Letters to My Children {September: Crosby Jane}

OK... so I cheated.  These are the photos that I took 4 days ago for Crosby's 1st birthday, but I'm using them for my September letter.  It's a two birds/one stone kind of thing.  ;) And you will have to forgive the photo overload; it's her first birthday, after all.  

Happy 1st birthday, baby girl!

Of all the ways I imagined celebrating my 40th birthday, having a baby was not one of them.  But that is exactly where I found myself one year ago.  My 40th birthday. Your birthday.  And now I can't imagine it any other way.

It's been a beautiful and challenging year.  You have been nothing at all like your big brother and sister.  I guess that some of that comes from Daddy and I being a bit older this time around.  Sometimes we think that you don't know you are supposed to be a baby; always trying to keep up with the big kids!  Aubrey didn't walk until almost 16 months and Brooks was about 14 months before he even tried.  But not you!  You started taking steps a couple of months ago and you've been running around for the past month.  They were talking in sentences by their first birthdays, but you are taking your own sweet time.  Who needs to talk when you can point and smile and 4 bigger people rush to get you what you need, right?  You add new signs all the time and know exactly what we are saying, but stick to your favorite words of "Mama", "Daddy", "Bubba", "Aubee", and "Meow".   Someone told me the other day that it seems we have a listener in a family full of talkers!

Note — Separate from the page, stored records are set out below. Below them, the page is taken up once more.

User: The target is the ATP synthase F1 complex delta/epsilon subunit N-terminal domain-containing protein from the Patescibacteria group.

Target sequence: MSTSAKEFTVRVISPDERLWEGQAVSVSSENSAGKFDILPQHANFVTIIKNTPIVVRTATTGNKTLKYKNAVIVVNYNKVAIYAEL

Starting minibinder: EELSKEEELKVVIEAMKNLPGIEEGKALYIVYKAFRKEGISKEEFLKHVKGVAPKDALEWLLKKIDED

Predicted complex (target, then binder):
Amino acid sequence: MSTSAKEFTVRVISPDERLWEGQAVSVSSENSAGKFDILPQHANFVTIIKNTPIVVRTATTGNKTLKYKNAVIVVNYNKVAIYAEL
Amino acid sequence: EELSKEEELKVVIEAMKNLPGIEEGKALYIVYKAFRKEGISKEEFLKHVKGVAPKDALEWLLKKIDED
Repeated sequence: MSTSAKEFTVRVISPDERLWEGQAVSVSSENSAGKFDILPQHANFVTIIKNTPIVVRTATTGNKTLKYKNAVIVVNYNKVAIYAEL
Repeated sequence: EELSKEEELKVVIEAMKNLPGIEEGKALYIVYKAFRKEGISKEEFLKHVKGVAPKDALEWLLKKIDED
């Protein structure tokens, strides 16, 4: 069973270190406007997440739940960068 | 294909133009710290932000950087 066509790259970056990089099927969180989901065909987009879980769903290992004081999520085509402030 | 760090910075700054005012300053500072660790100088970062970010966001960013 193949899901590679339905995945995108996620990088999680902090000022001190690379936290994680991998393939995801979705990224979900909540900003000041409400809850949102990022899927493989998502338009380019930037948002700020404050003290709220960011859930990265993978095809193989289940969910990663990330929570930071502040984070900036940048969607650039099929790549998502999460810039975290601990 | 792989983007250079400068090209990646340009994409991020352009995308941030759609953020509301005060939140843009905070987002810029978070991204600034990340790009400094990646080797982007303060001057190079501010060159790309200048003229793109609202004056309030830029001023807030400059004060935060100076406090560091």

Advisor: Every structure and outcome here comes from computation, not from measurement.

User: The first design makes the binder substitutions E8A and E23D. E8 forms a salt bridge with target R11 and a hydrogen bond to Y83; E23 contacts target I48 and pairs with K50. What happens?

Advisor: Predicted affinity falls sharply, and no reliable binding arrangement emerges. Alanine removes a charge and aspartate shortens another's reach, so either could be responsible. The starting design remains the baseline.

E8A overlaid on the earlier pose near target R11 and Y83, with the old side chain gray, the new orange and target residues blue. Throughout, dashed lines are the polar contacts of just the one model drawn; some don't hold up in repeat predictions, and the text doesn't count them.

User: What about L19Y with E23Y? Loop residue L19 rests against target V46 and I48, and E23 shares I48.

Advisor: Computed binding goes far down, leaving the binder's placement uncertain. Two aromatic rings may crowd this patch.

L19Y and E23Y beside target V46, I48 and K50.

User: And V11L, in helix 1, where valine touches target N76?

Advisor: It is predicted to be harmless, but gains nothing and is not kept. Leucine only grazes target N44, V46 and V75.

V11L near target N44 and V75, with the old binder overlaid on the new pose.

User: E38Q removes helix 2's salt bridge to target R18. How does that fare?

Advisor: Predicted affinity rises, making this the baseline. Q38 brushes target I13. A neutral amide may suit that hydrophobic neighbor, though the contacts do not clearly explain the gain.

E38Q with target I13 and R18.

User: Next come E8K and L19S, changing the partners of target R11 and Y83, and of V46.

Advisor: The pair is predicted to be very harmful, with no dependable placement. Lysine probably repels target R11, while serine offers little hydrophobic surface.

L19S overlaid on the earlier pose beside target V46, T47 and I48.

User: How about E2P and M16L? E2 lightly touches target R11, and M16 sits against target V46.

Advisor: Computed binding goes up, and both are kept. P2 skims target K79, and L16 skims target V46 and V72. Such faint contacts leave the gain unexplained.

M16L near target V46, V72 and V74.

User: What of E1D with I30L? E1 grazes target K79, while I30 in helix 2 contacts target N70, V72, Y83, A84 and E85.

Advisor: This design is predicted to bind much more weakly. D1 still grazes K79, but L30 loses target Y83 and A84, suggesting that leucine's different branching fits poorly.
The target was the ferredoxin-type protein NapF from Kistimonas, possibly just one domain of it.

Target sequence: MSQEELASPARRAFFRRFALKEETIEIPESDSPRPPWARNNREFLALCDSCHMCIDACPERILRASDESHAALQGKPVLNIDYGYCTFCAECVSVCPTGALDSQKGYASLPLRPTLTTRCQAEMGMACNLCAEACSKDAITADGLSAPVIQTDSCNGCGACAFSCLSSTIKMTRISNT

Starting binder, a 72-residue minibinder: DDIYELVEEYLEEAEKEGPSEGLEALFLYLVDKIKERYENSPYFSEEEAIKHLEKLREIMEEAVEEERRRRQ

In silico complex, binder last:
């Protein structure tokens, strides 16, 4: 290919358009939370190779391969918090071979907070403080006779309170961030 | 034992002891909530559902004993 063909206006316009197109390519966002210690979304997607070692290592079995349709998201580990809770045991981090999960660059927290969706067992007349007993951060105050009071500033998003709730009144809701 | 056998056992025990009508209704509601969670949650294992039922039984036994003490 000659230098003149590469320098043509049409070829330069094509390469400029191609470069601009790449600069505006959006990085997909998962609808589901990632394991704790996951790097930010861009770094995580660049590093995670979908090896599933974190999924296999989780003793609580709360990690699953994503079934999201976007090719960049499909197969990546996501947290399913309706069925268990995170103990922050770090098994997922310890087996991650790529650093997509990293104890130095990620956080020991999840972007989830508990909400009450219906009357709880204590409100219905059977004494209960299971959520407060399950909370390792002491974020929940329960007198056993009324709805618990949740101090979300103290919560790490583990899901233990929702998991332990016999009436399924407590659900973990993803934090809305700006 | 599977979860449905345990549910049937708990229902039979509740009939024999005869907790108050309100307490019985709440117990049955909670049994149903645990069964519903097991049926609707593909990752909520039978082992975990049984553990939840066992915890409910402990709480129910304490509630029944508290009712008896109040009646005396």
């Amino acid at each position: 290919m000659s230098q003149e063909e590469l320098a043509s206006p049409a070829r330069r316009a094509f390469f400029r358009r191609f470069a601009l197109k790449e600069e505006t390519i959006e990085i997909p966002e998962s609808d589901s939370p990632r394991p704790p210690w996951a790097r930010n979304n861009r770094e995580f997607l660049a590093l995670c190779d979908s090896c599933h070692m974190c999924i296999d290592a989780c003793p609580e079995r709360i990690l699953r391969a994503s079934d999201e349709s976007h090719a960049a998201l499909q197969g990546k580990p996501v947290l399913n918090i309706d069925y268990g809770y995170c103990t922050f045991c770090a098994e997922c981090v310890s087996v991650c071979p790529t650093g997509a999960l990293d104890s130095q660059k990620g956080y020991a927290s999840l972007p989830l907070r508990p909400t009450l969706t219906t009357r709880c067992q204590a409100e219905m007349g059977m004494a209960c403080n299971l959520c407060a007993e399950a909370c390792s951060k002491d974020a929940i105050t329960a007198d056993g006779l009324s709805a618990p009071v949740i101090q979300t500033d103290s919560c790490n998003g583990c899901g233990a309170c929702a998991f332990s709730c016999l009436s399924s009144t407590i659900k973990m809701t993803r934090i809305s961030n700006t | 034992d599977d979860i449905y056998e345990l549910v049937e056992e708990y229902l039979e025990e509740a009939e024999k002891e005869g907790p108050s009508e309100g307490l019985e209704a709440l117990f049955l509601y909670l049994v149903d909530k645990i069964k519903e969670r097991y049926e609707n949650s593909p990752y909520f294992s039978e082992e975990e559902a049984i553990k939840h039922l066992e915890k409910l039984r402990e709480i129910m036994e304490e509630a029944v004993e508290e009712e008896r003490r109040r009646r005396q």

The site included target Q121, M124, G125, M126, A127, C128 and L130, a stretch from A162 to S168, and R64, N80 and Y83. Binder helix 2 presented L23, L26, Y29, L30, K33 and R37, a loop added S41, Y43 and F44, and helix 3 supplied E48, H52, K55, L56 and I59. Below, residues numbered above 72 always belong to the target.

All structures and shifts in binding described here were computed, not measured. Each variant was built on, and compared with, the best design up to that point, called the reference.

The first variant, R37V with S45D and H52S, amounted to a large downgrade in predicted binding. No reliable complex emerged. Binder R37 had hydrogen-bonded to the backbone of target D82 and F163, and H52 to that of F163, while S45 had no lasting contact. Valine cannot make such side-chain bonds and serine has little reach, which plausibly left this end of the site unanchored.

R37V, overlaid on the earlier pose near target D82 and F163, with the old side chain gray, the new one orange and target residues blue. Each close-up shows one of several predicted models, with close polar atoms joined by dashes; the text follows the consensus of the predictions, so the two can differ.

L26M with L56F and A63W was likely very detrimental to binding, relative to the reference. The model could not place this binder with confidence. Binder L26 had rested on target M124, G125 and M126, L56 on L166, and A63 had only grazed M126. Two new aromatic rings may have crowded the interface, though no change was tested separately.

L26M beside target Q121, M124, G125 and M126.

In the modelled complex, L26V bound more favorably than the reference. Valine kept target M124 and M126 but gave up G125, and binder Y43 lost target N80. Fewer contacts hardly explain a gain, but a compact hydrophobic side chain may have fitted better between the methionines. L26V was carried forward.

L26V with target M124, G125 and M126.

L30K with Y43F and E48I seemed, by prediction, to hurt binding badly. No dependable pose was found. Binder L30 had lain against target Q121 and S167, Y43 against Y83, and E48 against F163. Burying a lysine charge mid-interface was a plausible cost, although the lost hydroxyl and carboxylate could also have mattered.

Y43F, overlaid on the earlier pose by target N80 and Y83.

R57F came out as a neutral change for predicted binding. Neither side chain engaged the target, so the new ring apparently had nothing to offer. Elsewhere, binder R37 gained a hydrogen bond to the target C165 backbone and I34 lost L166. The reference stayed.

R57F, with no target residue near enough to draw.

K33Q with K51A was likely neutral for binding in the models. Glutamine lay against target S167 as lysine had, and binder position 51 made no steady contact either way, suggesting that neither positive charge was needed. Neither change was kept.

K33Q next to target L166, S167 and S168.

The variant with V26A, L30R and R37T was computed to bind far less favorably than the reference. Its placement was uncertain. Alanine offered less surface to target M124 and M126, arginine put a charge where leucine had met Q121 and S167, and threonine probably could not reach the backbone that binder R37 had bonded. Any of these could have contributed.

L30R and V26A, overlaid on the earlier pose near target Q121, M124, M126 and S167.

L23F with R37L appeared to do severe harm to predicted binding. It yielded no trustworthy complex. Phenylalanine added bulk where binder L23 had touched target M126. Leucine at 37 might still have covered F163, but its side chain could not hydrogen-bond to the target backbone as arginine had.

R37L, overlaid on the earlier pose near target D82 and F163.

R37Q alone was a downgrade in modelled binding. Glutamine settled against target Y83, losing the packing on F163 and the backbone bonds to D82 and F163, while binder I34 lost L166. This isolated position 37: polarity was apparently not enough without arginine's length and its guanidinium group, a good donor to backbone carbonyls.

This day finds us hanging out at home, playing with our friends and neighbors, lunch at Grumps with Daddy and my girlfriends, learning to open presents, and Scarlet accidentally letting you drink her diet coke!   I'm glad that we will always share this day of our births. Our story will be unique and fun - something only we will share, no matter where life finds us.  Together or apart.  But when it comes to sharing, I hope that it's only the good things that we share.  My sense of humor, my eyelashes, my love of good books and fast friendships. But I don't want you to have any of my faults, my critical nature, my temper or my failures.  Take the best of the people around you and overlook the bad.  Forgive people their shortcomings and do your best to be a better person each day.

I love you and am so thankful that God blessed us with you when He did.  You truly complete our family.